Hidden deep inside Union Station are palatial rooms with 33-foot-high ceilings and assorted alcoves that have been mothballed for decades. During the golden age of passenger rail, those spaces were filled with ritzy restaurants, coffee shops (including the fabled Harvey House), a dance hall, tailoring shops specializing in custom suits, law offices and more.
Behind locked doors is the former Women’s Waiting Room, adorned with murals dating to the station’s opening in 1925, a period when female passengers would take refuge from the rough-and-tumble of traveling alone and freshen up during a stopover in Chicago by using pay showers.
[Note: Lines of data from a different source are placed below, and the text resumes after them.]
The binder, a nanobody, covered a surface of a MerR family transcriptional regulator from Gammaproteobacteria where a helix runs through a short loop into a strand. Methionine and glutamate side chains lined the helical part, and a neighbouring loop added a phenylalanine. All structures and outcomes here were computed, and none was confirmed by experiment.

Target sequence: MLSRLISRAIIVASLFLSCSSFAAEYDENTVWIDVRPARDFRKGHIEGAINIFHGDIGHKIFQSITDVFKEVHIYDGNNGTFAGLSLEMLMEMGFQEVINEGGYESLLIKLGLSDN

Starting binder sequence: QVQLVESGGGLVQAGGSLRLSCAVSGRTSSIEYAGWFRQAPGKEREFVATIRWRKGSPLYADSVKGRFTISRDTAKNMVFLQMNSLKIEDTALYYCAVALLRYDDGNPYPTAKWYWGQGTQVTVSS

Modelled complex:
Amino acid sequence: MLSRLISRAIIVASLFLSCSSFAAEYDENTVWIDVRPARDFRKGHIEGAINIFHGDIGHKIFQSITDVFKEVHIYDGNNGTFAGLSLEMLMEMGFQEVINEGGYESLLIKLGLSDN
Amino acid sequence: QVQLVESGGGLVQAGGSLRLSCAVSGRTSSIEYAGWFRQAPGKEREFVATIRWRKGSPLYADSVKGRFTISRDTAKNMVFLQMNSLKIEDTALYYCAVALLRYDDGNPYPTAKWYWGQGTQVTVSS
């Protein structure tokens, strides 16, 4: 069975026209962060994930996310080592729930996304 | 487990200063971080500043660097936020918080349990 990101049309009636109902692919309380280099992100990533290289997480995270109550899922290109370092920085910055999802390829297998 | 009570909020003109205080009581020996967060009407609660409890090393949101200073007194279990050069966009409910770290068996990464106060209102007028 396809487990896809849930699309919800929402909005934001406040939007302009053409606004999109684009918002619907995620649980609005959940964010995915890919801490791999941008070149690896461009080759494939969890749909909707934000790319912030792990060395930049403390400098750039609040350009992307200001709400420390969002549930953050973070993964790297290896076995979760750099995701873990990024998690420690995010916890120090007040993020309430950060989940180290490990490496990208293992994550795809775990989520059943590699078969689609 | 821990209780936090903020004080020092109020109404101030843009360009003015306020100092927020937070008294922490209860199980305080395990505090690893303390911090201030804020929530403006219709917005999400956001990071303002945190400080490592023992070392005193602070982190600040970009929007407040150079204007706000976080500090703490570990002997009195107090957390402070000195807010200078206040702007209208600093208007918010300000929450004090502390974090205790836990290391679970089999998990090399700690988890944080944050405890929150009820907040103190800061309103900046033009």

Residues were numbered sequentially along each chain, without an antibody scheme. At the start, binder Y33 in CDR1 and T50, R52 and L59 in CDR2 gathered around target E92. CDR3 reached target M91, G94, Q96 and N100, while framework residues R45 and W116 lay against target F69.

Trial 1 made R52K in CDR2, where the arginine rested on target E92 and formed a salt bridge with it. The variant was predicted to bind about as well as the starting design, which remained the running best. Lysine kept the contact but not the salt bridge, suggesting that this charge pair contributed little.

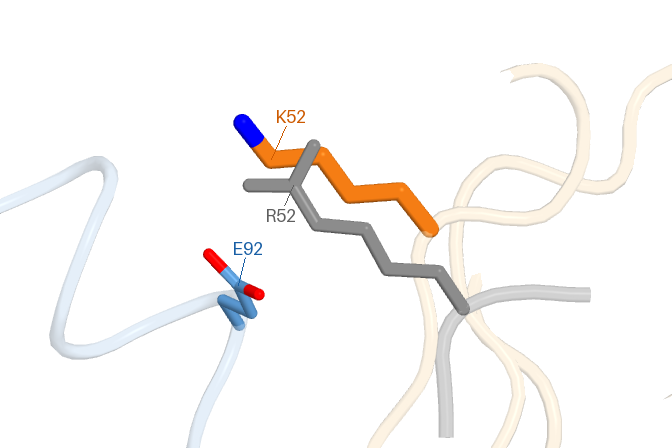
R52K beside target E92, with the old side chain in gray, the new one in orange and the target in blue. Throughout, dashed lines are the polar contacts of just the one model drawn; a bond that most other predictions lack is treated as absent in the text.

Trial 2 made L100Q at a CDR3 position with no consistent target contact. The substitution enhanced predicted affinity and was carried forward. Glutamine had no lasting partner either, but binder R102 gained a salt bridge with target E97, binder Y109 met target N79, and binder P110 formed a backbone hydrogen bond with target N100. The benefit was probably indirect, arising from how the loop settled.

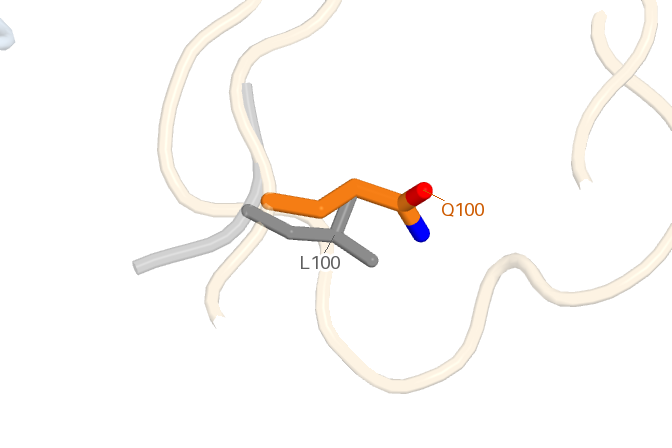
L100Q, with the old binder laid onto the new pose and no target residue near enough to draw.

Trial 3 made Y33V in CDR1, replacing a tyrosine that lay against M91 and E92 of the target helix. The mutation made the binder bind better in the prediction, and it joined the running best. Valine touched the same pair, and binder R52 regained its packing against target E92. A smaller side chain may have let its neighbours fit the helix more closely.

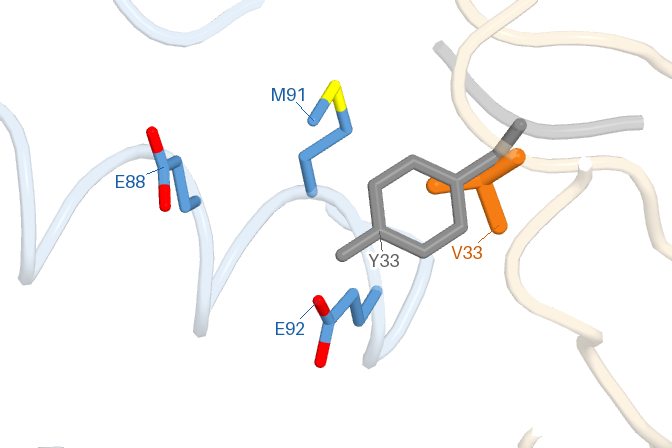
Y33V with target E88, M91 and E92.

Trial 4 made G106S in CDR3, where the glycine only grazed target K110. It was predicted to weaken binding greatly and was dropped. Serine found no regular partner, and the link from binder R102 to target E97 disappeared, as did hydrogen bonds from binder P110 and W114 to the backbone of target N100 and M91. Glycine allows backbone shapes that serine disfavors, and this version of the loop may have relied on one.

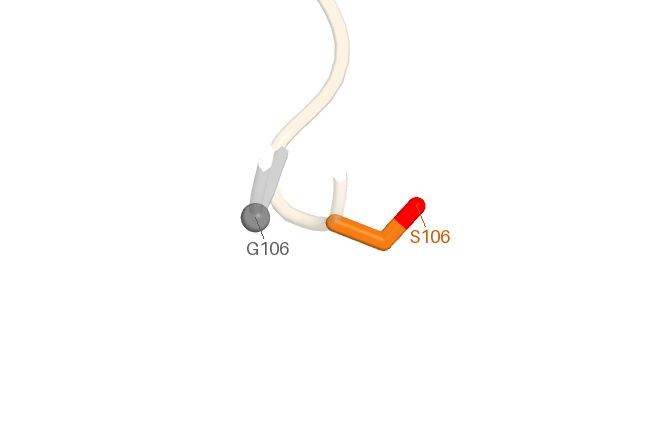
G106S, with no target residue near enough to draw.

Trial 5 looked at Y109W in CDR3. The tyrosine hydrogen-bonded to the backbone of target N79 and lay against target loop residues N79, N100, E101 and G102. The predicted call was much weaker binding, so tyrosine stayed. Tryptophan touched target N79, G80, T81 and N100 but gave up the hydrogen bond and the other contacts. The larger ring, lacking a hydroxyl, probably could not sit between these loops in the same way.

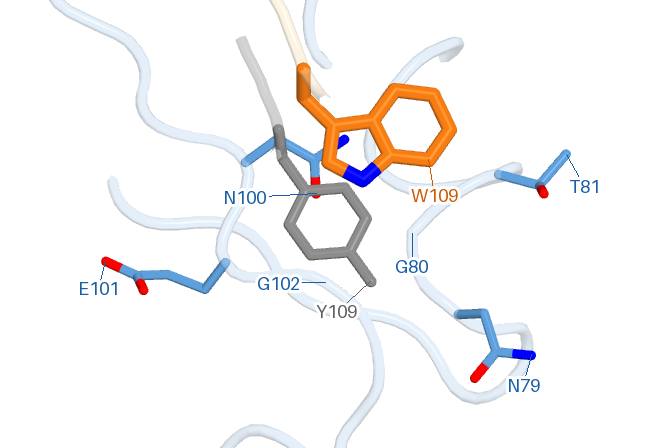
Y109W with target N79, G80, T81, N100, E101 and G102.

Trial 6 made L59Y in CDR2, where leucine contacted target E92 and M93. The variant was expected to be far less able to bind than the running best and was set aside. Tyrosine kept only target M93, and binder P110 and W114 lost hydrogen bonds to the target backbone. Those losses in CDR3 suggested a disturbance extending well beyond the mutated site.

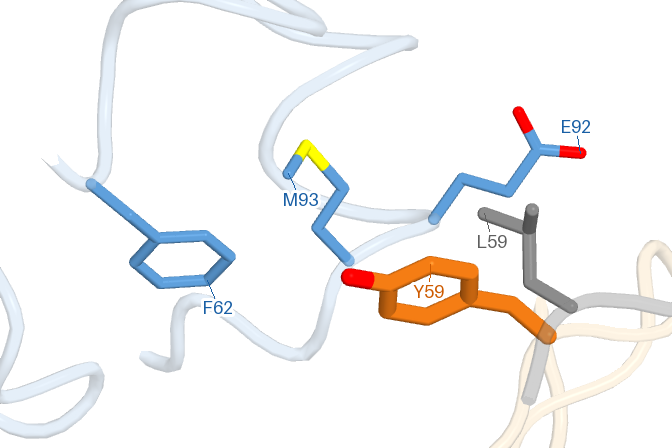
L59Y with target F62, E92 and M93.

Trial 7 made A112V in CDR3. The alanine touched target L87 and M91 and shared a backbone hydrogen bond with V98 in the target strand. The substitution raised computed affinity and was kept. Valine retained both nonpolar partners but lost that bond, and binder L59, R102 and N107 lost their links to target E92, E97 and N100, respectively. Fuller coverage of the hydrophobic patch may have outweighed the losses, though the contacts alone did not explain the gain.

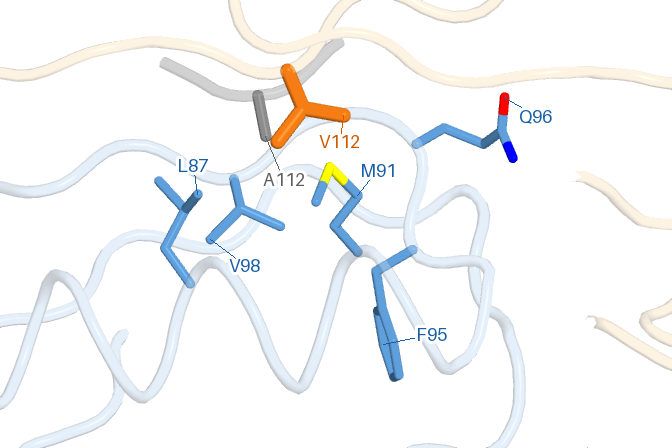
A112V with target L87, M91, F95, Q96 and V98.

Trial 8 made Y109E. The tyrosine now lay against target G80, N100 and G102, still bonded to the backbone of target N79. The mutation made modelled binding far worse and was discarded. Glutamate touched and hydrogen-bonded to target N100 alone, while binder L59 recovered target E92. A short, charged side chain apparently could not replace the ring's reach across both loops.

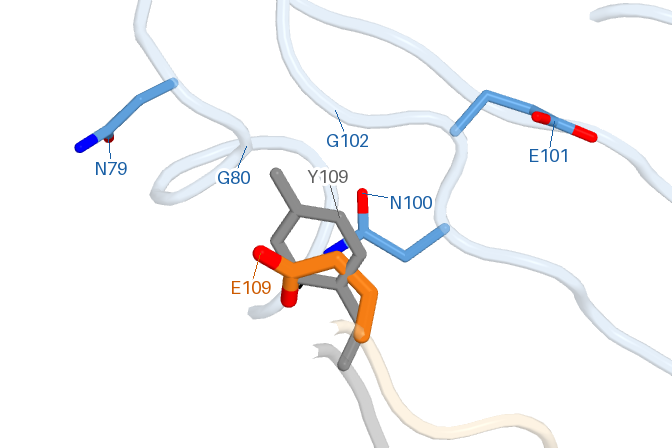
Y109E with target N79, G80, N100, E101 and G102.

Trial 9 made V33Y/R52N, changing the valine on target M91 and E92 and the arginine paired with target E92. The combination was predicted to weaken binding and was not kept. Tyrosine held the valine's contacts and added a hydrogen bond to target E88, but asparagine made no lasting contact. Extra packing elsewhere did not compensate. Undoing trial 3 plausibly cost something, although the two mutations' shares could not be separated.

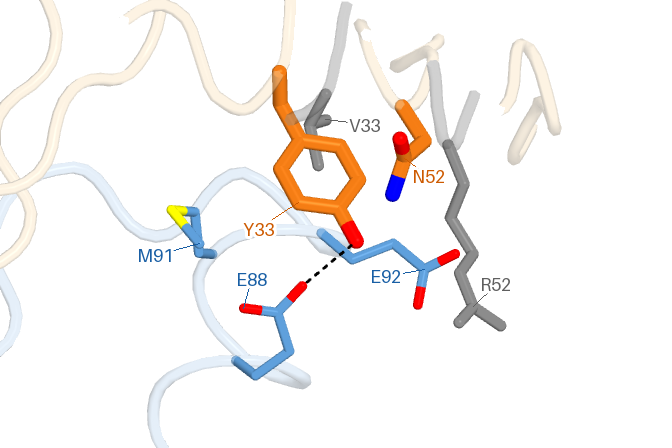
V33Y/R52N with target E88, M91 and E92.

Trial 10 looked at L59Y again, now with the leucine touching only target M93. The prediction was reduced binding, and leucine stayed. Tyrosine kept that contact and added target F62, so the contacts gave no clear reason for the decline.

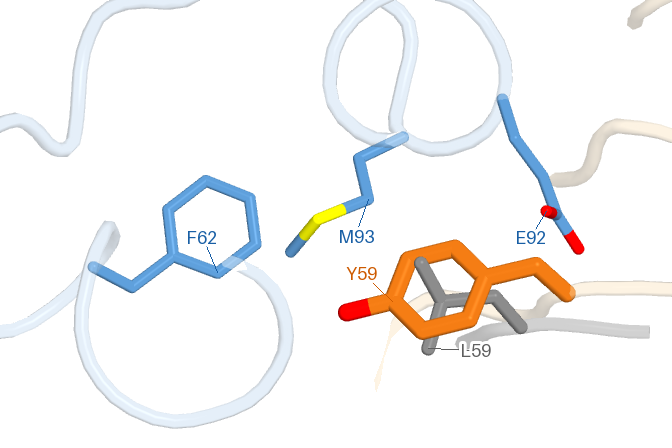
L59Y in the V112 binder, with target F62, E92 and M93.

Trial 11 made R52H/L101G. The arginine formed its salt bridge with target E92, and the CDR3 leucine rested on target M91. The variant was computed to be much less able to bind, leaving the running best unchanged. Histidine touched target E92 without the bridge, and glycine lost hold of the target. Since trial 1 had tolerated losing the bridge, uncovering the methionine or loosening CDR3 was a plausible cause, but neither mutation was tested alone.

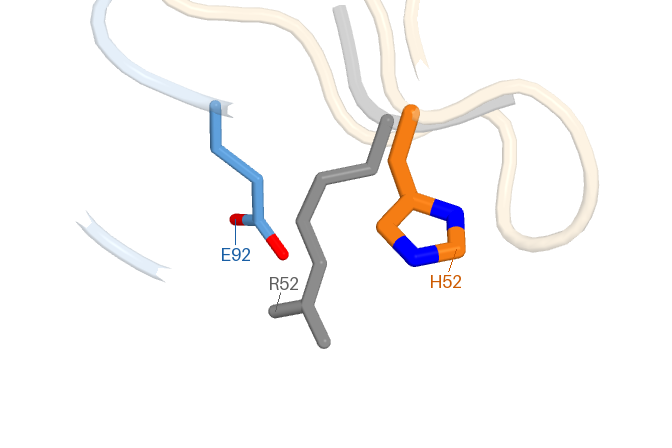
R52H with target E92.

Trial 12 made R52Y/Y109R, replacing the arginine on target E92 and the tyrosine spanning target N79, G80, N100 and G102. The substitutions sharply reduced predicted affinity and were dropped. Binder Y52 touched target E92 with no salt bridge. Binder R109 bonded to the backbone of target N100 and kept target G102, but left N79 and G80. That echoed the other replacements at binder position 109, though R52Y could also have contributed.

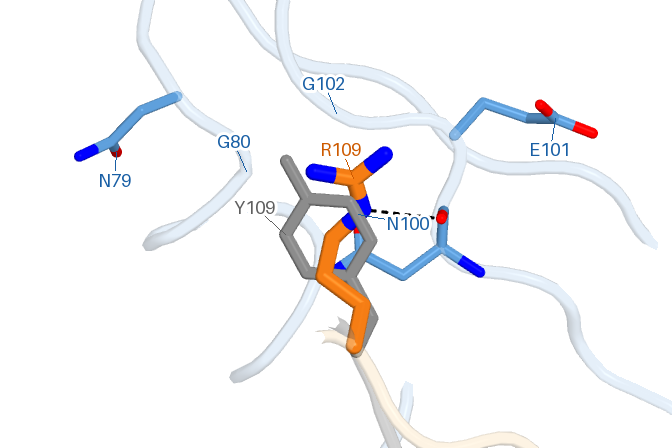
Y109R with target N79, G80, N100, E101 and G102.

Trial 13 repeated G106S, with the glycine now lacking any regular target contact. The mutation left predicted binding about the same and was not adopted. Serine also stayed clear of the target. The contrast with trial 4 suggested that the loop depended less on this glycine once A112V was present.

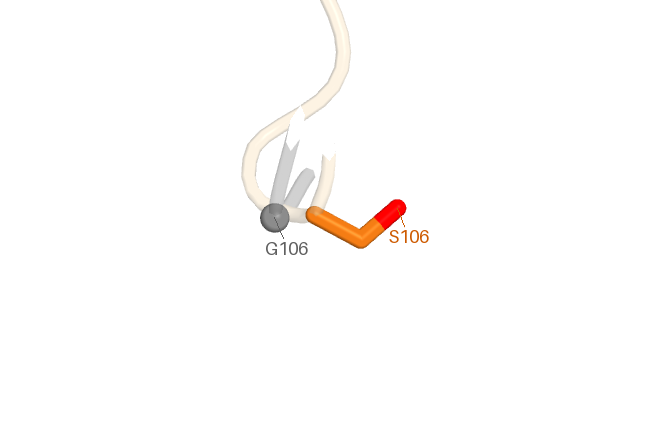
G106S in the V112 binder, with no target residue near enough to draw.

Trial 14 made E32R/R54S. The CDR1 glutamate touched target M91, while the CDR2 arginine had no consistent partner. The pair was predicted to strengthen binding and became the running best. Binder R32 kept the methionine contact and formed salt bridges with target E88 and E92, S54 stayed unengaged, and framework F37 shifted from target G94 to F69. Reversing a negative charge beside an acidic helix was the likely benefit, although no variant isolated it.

Other hidden spaces, tucked behind the station’s marble walls and ornamental iron bars that cover part of the building’s facade, collect dust. Some of Union Station’s doors fronting Canal Street, potential portals to outdoor cafes, haven’t been cracked open in years, officials said.
Sanders said a well-known high-end grocery chain has expressed interest in opening a food emporium at Union Station. Sanders also said he envisions a hotel on the station’s second floor, with the hotel entrance and marquee on Adams Street between Canal and Clinton streets. He’s already dreaming about reinstalling canopies that once gracefully draped the entrances to Union Station, he said.
(click here to continue reading Amtrak plans Union Station makeover – Chicago Tribune.)
Either Whole Foods or Mariano’s, I’d guess, even though both have stores nearby on Halsted.
And I should pop over, and snap a few photos of the staircase in its current worn condition, just for posterity.
In the meantime, the Canal Street entrances will be closed for more than two months starting around July 15, when work is scheduled to begin to replace both sets of the worn marble steps connecting the Great Hall to the station’s main entrance on Canal, where CTA buses stop. The combination deli and bar under the steps has closed in preparation for the work.
The friction from countless pairs of shoes over the years has effectively sanded down the marble, creating indentations on the treads of the steps, which display the most wear and tear near the brass railings.
The grand staircases are famous in their own right, having been filmed and photographed repeatedly in images seen around the world. There’s a dramatic scene in the 1987 film “The Untouchables” where Kevin Costner, playing mob crime fighter Eliot Ness, exchanges gunfire with Al Capone’s gang while a runaway baby carriage rolls bump by bump down the marble stairs.
New marble for the steps was recently cut out of the same quarries near Rome where 100 years ago the marble for the original Union Station steps was mined, Sanders said.